Элеонора Лассан показала, что «Бестселлер» может быть описан как особого рода автобиография[1007]. В его основе лежит «блендинг — смешение концептуальных [языковых] пространств».

«История в романе Давыдова предстает как текст в буквальном понимании слова: она демонстративно воспринимается через тексты, созданные предшественниками автора. Их голоса накладываются друг на друга:

„Пример мой — всем наука. На скорой увезли в реанимацию. Там смерть юлит воровкой. Меня загородили ширмой — и я лежал в долине Дагестана с винцом в груди. В день без числа разорвалась завеса“[1008].

…Здесь изображение становится стереоскопичным: взгляд устремляется от мира в больничную палату, отдаляется от нее через наречие „там“ и далее перемещается на „Кавказ, в долину Дагестана“. „Хронотоп“ перестает быть больничным, расширяясь в пространстве через обилие названных локусов и времени благодаря голосам, звучащим из других веков»[1009].

Получившийся у Давыдова результат можно назвать стернианством наоборот.

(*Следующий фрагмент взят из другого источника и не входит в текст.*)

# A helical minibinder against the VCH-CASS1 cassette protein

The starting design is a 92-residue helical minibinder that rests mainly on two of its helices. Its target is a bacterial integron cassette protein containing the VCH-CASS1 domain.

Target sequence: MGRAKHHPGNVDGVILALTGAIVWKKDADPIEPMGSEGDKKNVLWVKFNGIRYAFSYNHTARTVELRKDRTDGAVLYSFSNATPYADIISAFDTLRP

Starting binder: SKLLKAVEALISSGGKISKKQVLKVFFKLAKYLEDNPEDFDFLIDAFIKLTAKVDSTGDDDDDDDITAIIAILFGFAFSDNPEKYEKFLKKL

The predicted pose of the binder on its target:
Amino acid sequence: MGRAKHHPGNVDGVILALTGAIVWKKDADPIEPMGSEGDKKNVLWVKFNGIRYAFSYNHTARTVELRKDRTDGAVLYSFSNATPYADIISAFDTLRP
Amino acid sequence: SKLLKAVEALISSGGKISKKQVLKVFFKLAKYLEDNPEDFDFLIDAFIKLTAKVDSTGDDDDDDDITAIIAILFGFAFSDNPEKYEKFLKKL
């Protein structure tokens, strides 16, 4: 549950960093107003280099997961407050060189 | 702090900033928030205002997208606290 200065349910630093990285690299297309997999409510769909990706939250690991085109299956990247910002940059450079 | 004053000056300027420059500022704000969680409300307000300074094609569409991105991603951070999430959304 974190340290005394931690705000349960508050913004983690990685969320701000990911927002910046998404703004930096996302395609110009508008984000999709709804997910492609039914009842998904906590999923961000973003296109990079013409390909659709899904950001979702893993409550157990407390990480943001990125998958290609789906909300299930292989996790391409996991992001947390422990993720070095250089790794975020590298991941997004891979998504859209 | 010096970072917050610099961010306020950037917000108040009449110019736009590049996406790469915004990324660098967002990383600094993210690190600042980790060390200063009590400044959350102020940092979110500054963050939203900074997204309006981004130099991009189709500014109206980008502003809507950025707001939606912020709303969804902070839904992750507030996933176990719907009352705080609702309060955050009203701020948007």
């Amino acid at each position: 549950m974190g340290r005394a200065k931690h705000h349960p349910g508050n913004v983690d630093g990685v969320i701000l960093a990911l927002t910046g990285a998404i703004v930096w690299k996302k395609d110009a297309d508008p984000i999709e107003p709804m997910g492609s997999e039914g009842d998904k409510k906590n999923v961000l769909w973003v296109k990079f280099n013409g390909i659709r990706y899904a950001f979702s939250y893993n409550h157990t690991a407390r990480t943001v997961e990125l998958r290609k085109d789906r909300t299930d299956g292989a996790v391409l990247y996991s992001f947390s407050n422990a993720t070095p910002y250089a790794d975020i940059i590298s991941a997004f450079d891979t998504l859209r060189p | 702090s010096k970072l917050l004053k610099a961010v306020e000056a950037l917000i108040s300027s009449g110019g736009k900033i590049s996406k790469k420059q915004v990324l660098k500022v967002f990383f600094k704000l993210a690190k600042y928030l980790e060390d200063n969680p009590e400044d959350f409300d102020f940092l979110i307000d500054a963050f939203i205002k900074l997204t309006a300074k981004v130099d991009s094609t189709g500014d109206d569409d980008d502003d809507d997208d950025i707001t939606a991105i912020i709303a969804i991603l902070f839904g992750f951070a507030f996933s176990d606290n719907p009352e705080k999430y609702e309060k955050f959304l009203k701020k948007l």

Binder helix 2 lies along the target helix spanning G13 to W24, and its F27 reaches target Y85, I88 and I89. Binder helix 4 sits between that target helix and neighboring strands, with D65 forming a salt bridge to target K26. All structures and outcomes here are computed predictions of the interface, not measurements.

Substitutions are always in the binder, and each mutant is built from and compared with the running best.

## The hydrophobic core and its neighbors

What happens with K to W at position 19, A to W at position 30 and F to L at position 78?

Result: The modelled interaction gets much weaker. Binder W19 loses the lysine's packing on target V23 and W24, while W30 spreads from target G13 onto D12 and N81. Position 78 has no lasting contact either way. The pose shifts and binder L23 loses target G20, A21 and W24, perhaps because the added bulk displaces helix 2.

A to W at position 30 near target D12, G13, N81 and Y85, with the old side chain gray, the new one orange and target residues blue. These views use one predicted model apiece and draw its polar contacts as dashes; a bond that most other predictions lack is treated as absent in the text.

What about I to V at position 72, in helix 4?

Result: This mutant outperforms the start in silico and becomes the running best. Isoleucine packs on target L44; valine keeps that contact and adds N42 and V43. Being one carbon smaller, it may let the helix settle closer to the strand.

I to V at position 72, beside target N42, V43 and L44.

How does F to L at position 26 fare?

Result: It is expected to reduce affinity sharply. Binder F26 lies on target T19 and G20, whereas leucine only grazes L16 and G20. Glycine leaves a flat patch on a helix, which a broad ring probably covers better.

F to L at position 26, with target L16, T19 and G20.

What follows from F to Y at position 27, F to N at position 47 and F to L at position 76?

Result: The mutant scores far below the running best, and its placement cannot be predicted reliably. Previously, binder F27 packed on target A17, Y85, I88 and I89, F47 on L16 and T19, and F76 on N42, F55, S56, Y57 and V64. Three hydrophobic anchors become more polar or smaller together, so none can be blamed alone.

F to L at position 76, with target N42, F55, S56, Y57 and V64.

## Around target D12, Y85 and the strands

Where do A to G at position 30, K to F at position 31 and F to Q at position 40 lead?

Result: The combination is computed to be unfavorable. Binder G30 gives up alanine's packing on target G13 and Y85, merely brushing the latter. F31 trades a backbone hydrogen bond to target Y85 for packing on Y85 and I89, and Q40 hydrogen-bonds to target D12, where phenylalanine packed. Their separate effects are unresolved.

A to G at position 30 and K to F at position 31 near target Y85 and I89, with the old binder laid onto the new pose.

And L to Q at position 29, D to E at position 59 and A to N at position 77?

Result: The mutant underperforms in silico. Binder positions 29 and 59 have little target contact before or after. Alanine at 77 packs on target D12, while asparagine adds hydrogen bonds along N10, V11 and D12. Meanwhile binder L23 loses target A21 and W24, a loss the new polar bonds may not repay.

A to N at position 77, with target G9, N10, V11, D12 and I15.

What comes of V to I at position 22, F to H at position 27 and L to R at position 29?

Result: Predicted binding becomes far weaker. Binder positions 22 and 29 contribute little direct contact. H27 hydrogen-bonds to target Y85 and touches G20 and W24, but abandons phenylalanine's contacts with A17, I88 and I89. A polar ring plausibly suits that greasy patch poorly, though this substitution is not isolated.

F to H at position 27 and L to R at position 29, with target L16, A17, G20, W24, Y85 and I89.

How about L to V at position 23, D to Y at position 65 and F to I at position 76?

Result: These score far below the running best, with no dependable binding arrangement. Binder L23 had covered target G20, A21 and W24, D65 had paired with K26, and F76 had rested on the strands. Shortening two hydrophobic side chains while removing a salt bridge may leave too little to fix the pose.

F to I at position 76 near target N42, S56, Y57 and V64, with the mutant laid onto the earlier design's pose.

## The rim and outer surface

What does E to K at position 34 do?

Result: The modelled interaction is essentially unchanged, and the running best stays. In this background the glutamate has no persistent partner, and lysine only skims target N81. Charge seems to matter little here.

Ироничное по тону повествование, как в стернианской традиции, словно бы ненароком перепрыгивает из одной страны в другую, но связкой между эпизодами становится не прихотливый выбор повествователя, а существующая вне и до него перекличка между эпохами, пронизанными насилием, — от I века н. э., когда Иуда предал на распятие Иисуса Христа, до XX века — времени Холокоста и государственного террора. Именно в силу сходства ситуаций повествователь может иронически, но и серьезно говорить о непредвиденном историческом родстве между трудносопоставимыми персонажами — например, апостолом Лукой и советскими «шестидесятниками»: «Сие ценил св. Лука. В 60-х нашей эры, сопровождая Павла, писал он и дорожные заметки, и Евангелие. Каков шестидесятник! В отличие от прочих, он не кончается, он с нами навсегда!»[1010]